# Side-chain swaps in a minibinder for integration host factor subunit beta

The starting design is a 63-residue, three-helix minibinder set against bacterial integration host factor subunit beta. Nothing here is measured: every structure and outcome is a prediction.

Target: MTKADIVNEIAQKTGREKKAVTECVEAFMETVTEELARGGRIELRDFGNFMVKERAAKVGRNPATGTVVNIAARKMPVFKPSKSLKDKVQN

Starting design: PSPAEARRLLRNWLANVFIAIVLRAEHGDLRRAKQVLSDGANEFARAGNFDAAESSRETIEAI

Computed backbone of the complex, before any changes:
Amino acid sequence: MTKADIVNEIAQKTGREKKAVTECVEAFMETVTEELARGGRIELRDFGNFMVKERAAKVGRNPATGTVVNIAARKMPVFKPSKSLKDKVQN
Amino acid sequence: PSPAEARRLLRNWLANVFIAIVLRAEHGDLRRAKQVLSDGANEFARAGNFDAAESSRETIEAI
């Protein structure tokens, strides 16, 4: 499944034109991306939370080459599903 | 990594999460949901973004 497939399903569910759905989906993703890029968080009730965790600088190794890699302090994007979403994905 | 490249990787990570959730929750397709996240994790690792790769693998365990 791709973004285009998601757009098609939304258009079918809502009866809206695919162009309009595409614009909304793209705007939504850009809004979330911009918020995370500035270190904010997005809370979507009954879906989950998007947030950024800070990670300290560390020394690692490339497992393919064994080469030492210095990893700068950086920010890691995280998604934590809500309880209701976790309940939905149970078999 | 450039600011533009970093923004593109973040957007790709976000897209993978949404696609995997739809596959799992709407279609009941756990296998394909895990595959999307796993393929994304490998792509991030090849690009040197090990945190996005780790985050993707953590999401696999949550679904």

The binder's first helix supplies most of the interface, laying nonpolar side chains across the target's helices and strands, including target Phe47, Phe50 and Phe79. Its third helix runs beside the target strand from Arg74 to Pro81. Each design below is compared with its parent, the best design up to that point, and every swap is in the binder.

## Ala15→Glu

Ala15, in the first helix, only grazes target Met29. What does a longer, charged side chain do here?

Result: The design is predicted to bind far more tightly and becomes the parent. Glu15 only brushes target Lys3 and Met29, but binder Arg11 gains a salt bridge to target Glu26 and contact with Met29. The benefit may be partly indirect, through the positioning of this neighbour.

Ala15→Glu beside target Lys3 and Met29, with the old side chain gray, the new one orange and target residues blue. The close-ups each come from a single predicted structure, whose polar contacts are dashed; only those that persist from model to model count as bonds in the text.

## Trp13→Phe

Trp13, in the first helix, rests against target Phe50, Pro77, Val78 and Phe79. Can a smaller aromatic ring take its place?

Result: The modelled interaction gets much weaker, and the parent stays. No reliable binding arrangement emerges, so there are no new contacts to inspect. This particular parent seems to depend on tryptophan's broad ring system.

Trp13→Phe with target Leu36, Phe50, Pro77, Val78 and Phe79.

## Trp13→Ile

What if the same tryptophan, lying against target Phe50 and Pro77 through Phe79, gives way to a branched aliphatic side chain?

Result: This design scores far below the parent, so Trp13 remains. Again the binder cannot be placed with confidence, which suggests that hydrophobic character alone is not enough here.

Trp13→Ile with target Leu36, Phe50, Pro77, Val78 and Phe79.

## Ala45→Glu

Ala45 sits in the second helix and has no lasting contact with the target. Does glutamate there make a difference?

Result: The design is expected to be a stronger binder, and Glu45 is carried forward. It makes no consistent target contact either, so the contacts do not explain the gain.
* * *
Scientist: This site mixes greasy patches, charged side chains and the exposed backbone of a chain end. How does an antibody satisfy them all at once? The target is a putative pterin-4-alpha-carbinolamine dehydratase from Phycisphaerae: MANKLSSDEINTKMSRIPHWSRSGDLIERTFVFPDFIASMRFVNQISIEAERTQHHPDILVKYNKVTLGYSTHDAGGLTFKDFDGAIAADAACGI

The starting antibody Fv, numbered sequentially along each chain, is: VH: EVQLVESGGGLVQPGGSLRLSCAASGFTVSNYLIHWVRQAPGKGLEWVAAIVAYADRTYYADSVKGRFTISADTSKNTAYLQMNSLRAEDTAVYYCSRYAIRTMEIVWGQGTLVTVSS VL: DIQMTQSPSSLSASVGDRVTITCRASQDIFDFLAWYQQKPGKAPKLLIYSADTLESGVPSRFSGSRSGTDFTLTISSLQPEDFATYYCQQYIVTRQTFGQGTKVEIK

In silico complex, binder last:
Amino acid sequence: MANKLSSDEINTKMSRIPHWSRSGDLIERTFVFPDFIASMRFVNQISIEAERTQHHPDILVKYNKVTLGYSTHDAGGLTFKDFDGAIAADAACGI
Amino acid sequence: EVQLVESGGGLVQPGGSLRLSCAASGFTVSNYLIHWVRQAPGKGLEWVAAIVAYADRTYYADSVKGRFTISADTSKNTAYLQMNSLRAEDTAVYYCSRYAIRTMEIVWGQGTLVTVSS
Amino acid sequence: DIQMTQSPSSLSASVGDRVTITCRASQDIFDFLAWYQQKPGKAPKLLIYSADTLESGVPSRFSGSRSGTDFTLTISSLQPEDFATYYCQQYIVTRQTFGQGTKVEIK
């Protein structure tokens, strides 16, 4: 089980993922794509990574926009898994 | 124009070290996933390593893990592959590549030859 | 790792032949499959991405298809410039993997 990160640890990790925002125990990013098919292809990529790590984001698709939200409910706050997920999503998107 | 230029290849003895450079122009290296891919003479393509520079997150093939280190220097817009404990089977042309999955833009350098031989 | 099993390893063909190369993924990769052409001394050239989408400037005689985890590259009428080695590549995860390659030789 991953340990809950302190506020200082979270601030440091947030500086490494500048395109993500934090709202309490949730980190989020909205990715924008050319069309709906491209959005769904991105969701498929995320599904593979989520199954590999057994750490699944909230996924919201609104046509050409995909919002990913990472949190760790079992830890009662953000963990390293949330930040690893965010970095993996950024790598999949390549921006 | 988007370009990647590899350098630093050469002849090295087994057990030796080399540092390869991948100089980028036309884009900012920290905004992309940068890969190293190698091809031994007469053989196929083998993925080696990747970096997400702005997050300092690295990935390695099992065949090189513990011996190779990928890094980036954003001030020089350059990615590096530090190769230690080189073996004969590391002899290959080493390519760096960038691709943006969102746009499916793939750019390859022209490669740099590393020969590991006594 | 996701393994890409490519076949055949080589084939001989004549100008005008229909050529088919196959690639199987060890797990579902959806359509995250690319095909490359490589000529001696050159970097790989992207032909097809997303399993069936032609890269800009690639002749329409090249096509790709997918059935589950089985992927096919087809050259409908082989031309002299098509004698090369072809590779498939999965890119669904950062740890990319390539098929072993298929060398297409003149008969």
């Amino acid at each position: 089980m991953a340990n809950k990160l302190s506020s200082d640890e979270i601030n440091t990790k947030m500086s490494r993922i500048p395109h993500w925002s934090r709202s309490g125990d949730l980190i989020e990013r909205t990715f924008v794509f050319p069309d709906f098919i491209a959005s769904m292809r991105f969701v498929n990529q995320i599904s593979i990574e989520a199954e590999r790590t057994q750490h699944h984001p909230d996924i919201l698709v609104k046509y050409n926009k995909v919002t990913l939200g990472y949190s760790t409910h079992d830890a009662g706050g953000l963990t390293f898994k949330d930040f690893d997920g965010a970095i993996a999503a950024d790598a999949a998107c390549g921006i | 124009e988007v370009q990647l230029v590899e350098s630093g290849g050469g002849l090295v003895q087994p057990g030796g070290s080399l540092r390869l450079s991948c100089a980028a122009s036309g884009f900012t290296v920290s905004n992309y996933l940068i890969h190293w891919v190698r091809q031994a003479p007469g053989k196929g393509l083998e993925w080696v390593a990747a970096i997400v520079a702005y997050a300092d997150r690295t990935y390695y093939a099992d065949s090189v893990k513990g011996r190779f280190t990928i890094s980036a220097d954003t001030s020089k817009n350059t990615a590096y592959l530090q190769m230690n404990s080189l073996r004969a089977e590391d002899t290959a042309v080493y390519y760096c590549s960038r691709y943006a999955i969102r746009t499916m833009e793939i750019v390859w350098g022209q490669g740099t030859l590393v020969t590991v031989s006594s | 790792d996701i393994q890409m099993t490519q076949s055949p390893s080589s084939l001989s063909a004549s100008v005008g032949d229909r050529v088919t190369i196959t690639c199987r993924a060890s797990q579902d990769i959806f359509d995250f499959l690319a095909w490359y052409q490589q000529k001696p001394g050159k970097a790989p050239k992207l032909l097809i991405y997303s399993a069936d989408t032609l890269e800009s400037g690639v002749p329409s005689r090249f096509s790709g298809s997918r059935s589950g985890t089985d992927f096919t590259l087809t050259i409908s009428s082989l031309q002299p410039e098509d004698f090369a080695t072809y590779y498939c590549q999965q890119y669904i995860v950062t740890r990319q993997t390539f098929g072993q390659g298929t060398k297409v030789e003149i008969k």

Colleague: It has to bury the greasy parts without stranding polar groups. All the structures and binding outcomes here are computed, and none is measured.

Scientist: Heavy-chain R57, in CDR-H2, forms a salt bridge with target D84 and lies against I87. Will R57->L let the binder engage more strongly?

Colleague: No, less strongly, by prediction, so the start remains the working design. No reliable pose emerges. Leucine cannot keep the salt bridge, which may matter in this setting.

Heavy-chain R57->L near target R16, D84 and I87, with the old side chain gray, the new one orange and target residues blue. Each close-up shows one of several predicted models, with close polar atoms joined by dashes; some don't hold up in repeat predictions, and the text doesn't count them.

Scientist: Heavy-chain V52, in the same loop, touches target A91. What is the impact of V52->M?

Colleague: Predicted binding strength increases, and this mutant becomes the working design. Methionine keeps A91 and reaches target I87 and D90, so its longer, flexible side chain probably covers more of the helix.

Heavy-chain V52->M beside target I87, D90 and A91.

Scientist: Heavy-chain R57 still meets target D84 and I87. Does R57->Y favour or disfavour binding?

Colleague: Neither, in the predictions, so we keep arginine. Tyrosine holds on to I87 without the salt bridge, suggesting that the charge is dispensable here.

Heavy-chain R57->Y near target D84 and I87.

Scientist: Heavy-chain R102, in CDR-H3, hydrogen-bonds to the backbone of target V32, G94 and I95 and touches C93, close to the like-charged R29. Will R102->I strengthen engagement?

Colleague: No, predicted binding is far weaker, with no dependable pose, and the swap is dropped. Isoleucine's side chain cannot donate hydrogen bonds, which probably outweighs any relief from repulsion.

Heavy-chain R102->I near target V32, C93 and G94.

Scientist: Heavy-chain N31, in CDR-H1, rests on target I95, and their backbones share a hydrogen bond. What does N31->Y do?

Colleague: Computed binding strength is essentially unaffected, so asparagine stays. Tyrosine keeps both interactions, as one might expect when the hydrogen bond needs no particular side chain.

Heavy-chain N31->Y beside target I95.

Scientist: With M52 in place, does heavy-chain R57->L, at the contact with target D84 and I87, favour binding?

[WHAT IS NEEDED] The response must contain every line from the listing above in which the string "EVQLVESGGGLVQPGGSLRLSCAASGFTVSNYLIHWVRQAPGKGLEWVAAIVAYADRTYYADSVKGRFTISADTSKNTAYLQMNSLRAEDTAVYYCSRYAIRTMEIVWGQGTLVTVSS" appears.

[RESULT]
The starting antibody Fv, numbered sequentially along each chain, is: VH: EVQLVESGGGLVQPGGSLRLSCAASGFTVSNYLIHWVRQAPGKGLEWVAAIVAYADRTYYADSVKGRFTISADTSKNTAYLQMNSLRAEDTAVYYCSRYAIRTMEIVWGQGTLVTVSS VL: DIQMTQSPSSLSASVGDRVTITCRASQDIFDFLAWYQQKPGKAPKLLIYSADTLESGVPSRFSGSRSGTDFTLTISSLQPEDFATYYCQQYIVTRQTFGQGTKVEIK
Amino acid sequence: EVQLVESGGGLVQPGGSLRLSCAASGFTVSNYLIHWVRQAPGKGLEWVAAIVAYADRTYYADSVKGRFTISADTSKNTAYLQMNSLRAEDTAVYYCSRYAIRTMEIVWGQGTLVTVSS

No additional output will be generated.